## Directions for this task
Transcribe all records verbatim.

==== Data

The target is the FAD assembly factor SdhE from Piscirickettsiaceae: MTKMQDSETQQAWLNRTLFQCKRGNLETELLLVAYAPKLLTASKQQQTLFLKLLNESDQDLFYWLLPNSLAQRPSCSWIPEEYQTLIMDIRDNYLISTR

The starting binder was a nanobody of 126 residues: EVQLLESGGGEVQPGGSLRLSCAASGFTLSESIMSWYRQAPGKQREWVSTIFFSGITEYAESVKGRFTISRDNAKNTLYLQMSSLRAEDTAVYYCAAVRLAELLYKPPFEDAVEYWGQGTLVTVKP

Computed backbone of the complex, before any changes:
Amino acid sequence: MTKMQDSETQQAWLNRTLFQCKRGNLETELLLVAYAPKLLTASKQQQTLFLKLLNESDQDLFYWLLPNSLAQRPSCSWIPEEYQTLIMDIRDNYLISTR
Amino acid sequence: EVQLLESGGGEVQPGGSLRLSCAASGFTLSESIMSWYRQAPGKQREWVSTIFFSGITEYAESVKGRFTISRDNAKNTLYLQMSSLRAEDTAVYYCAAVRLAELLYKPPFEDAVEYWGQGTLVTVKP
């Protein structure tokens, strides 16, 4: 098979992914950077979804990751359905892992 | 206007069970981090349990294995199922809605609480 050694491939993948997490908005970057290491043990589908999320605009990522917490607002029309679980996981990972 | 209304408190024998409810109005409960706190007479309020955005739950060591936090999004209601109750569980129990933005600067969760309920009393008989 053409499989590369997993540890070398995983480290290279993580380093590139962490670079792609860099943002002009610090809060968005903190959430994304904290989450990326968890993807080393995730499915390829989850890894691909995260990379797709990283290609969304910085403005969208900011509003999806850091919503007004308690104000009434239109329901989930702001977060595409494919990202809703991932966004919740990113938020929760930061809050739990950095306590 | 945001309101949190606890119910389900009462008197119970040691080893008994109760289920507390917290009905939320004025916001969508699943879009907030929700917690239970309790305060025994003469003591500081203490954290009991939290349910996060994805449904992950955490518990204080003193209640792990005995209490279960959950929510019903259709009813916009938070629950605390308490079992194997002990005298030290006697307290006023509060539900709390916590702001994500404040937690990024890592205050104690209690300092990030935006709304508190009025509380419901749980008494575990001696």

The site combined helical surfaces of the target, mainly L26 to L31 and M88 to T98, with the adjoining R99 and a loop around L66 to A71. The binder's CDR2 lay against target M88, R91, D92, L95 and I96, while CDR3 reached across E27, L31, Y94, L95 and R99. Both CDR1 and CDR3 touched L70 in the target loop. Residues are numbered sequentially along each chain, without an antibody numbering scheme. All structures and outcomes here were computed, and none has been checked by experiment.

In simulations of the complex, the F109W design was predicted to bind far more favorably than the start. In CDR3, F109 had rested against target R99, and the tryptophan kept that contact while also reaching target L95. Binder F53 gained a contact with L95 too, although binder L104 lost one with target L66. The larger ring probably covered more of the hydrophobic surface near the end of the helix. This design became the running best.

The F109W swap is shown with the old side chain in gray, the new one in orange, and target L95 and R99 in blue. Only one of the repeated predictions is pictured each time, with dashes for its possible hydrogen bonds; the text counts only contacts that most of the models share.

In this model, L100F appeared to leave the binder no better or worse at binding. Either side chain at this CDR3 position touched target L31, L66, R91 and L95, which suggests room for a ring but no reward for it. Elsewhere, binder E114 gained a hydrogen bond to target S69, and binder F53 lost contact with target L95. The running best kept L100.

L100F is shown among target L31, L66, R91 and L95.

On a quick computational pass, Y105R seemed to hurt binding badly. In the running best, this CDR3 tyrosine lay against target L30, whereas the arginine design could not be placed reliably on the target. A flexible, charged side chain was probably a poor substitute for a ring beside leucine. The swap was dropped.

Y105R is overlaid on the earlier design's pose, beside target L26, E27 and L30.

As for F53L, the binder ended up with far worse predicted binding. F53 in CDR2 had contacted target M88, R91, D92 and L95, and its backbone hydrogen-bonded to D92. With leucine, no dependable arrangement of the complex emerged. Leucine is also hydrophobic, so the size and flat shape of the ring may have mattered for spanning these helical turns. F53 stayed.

========

## Written solution
The target is the FAD assembly factor SdhE from Piscirickettsiaceae: MTKMQDSETQQAWLNRTLFQCKRGNLETELLLVAYAPKLLTASKQQQTLFLKLLNESDQDLFYWLLPNSLAQRPSCSWIPEEYQTLIMDIRDNYLISTR

The starting binder was a nanobody of 126 residues: EVQLLESGGGEVQPGGSLRLSCAASGFTLSESIMSWYRQAPGKQREWVSTIFFSGITEYAESVKGRFTISRDNAKNTLYLQMSSLRAEDTAVYYCAAVRLAELLYKPPFEDAVEYWGQGTLVTVKP

Computed backbone of the complex, before any changes:
Amino acid sequence: MTKMQDSETQQAWLNRTLFQCKRGNLETELLLVAYAPKLLTASKQQQTLFLKLLNESDQDLFYWLLPNSLAQRPSCSWIPEEYQTLIMDIRDNYLISTR
Amino acid sequence: EVQLLESGGGEVQPGGSLRLSCAASGFTLSESIMSWYRQAPGKQREWVSTIFFSGITEYAESVKGRFTISRDNAKNTLYLQMSSLRAEDTAVYYCAAVRLAELLYKPPFEDAVEYWGQGTLVTVKP
């Protein structure tokens, strides 16, 4: 098979992914950077979804990751359905892992 | 206007069970981090349990294995199922809605609480 050694491939993948997490908005970057290491043990589908999320605009990522917490607002029309679980996981990972 | 209304408190024998409810109005409960706190007479309020955005739950060591936090999004209601109750569980129990933005600067969760309920009393008989 053409499989590369997993540890070398995983480290290279993580380093590139962490670079792609860099943002002009610090809060968005903190959430994304904290989450990326968890993807080393995730499915390829989850890894691909995260990379797709990283290609969304910085403005969208900011509003999806850091919503007004308690104000009434239109329901989930702001977060595409494919990202809703991932966004919740990113938020929760930061809050739990950095306590 | 945001309101949190606890119910389900009462008197119970040691080893008994109760289920507390917290009905939320004025916001969508699943879009907030929700917690239970309790305060025994003469003591500081203490954290009991939290349910996060994805449904992950955490518990204080003193209640792990005995209490279960959950929510019903259709009813916009938070629950605390308490079992194997002990005298030290006697307290006023509060539900709390916590702001994500404040937690990024890592205050104690209690300092990030935006709304508190009025509380419901749980008494575990001696």

The site combined helical surfaces of the target, mainly L26 to L31 and M88 to T98, with the adjoining R99 and a loop around L66 to A71. The binder's CDR2 lay against target M88, R91, D92, L95 and I96, while CDR3 reached across E27, L31, Y94, L95 and R99. Both CDR1 and CDR3 touched L70 in the target loop. Residues are numbered sequentially along each chain, without an antibody numbering scheme. All structures and outcomes here were computed, and none has been checked by experiment.

In simulations of the complex, the F109W design was predicted to bind far more favorably than the start. In CDR3, F109 had rested against target R99, and the tryptophan kept that contact while also reaching target L95. Binder F53 gained a contact with L95 too, although binder L104 lost one with target L66. The larger ring probably covered more of the hydrophobic surface near the end of the helix. This design became the running best.

The F109W swap is shown with the old side chain in gray, the new one in orange, and target L95 and R99 in blue. Only one of the repeated predictions is pictured each time, with dashes for its possible hydrogen bonds; the text counts only contacts that most of the models share.

In this model, L100F appeared to leave the binder no better or worse at binding. Either side chain at this CDR3 position touched target L31, L66, R91 and L95, which suggests room for a ring but no reward for it. Elsewhere, binder E114 gained a hydrogen bond to target S69, and binder F53 lost contact with target L95. The running best kept L100.

L100F is shown among target L31, L66, R91 and L95.

On a quick computational pass, Y105R seemed to hurt binding badly. In the running best, this CDR3 tyrosine lay against target L30, whereas the arginine design could not be placed reliably on the target. A flexible, charged side chain was probably a poor substitute for a ring beside leucine. The swap was dropped.

Y105R is overlaid on the earlier design's pose, beside target L26, E27 and L30.

As for F53L, the binder ended up with far worse predicted binding. F53 in CDR2 had contacted target M88, R91, D92 and L95, and its backbone hydrogen-bonded to D92. With leucine, no dependable arrangement of the complex emerged. Leucine is also hydrophobic, so the size and flat shape of the ring may have mattered for spanning these helical turns. F53 stayed.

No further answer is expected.